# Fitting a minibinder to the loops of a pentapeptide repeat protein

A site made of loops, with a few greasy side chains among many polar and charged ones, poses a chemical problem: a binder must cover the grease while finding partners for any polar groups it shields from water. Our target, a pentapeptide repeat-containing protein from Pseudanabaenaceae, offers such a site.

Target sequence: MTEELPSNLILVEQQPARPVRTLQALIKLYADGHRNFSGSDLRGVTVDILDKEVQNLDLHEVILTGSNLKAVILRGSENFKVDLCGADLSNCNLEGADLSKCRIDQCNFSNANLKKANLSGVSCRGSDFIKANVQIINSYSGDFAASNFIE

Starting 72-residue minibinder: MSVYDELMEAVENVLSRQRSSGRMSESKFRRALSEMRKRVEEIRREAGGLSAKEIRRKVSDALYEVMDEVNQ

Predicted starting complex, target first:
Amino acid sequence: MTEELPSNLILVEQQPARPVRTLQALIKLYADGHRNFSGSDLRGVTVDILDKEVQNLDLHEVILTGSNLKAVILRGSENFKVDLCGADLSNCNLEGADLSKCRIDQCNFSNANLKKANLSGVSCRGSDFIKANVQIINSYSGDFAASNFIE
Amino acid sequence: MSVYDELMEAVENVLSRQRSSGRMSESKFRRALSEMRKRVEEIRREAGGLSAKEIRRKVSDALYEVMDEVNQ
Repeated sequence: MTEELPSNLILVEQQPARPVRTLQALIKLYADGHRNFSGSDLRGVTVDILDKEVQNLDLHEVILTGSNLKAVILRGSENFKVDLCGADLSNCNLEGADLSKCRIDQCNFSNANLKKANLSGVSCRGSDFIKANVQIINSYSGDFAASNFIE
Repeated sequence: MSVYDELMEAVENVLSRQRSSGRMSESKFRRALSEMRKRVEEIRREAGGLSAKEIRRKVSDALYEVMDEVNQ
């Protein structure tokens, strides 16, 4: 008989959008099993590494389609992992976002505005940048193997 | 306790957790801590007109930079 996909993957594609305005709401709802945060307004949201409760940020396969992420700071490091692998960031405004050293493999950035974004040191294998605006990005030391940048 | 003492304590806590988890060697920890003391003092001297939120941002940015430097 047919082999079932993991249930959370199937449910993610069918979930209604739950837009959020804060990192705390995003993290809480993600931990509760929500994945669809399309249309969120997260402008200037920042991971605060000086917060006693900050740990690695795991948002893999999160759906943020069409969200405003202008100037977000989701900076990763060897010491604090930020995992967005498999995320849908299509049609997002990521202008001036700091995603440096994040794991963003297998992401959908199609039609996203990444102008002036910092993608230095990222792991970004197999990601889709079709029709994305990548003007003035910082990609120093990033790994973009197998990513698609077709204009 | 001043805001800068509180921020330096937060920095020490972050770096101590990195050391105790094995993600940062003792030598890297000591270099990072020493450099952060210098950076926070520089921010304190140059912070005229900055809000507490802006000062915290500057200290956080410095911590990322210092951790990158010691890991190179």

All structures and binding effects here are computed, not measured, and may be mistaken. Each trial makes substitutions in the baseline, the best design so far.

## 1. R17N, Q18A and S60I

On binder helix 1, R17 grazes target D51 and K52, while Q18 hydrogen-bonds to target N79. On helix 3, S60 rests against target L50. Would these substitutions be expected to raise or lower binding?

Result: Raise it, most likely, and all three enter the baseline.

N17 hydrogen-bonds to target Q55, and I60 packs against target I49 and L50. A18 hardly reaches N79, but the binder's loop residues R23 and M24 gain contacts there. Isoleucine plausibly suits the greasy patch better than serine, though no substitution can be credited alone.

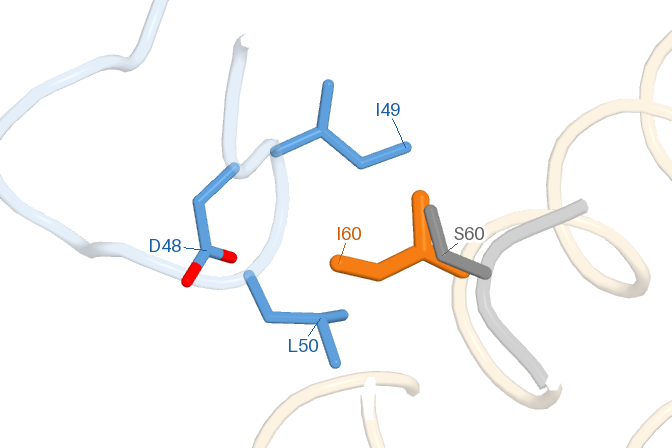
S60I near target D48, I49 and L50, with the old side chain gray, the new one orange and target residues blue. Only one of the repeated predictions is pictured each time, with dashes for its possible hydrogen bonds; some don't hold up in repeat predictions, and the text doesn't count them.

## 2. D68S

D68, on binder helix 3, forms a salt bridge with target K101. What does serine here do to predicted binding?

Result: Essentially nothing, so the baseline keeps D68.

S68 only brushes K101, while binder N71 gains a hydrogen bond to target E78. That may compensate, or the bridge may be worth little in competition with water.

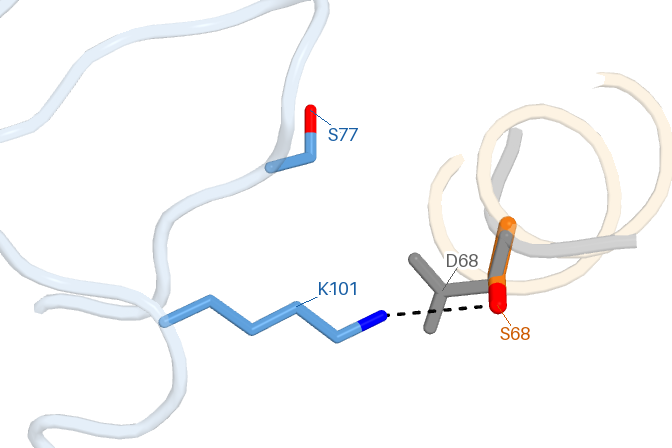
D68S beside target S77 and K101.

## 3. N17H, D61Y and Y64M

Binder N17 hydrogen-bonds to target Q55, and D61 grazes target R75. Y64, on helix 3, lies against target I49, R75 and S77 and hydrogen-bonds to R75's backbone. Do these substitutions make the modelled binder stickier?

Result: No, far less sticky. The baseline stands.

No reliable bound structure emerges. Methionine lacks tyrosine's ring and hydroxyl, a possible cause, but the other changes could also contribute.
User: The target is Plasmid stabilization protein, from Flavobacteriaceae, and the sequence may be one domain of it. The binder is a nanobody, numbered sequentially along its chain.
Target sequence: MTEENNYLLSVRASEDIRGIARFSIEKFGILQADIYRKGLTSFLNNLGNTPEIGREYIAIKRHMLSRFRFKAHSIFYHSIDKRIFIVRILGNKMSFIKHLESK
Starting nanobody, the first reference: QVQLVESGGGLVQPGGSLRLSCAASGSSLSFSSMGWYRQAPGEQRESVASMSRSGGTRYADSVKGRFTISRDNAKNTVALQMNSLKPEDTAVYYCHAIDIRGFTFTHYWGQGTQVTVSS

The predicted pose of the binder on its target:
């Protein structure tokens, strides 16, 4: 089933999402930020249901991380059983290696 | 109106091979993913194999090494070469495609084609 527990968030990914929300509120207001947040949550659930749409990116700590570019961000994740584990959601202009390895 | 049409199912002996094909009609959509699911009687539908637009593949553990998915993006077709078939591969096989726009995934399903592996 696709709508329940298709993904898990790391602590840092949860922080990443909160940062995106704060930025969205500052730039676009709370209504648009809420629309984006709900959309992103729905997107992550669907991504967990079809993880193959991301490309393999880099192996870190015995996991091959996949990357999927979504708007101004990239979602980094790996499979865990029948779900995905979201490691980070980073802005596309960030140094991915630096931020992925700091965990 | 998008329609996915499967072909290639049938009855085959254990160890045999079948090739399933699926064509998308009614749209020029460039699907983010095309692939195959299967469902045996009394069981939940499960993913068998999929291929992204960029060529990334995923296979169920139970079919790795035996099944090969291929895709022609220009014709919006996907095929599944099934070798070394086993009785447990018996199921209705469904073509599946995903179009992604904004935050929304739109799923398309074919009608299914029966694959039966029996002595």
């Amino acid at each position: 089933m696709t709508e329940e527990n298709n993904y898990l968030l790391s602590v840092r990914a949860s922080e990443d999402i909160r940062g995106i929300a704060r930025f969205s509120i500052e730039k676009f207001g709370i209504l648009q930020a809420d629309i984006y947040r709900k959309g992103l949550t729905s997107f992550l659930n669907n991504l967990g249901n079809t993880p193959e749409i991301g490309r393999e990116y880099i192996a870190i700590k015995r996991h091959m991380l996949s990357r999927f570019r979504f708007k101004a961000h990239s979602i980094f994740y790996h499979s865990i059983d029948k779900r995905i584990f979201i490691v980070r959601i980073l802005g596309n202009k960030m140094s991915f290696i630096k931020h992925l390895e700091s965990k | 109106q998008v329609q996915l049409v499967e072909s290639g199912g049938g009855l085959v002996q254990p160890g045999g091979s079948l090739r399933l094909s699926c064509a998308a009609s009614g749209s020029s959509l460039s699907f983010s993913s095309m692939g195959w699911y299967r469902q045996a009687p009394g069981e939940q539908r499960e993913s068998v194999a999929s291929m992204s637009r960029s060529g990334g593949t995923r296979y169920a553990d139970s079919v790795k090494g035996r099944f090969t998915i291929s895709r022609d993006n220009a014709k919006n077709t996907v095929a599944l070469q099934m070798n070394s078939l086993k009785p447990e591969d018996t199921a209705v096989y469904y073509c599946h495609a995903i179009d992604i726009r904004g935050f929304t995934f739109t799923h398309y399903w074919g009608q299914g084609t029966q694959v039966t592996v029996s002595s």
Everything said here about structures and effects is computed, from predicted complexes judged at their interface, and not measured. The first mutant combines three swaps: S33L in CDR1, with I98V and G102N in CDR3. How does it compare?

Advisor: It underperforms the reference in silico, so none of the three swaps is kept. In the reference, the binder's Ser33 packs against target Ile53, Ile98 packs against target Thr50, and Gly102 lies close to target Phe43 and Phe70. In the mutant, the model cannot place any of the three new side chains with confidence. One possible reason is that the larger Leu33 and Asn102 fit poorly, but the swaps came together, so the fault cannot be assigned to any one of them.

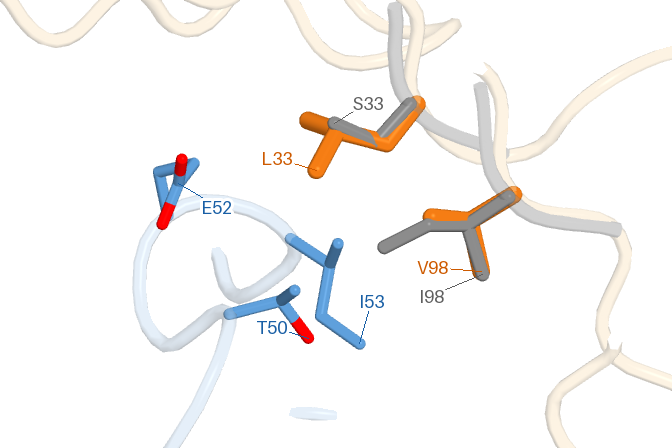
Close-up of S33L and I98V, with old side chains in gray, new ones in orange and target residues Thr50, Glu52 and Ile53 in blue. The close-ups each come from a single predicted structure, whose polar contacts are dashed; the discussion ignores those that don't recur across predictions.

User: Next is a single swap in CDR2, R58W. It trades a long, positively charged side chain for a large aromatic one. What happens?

§ Problem statement: Your answer should be the lines of the listing above between the line holding "## 3. N17H, D61Y and Y64M" and the line holding "User: The target", inclusive, restated word for word and alone.

§ Solution:
## 3. N17H, D61Y and Y64M

Binder N17 hydrogen-bonds to target Q55, and D61 grazes target R75. Y64, on helix 3, lies against target I49, R75 and S77 and hydrogen-bonds to R75's backbone. Do these substitutions make the modelled binder stickier?

Result: No, far less sticky. The baseline stands.

No reliable bound structure emerges. Methionine lacks tyrosine's ring and hydroxyl, a possible cause, but the other changes could also contribute.
User: The target is Plasmid stabilization protein, from Flavobacteriaceae, and the sequence may be one domain of it. The binder is a nanobody, numbered sequentially along its chain.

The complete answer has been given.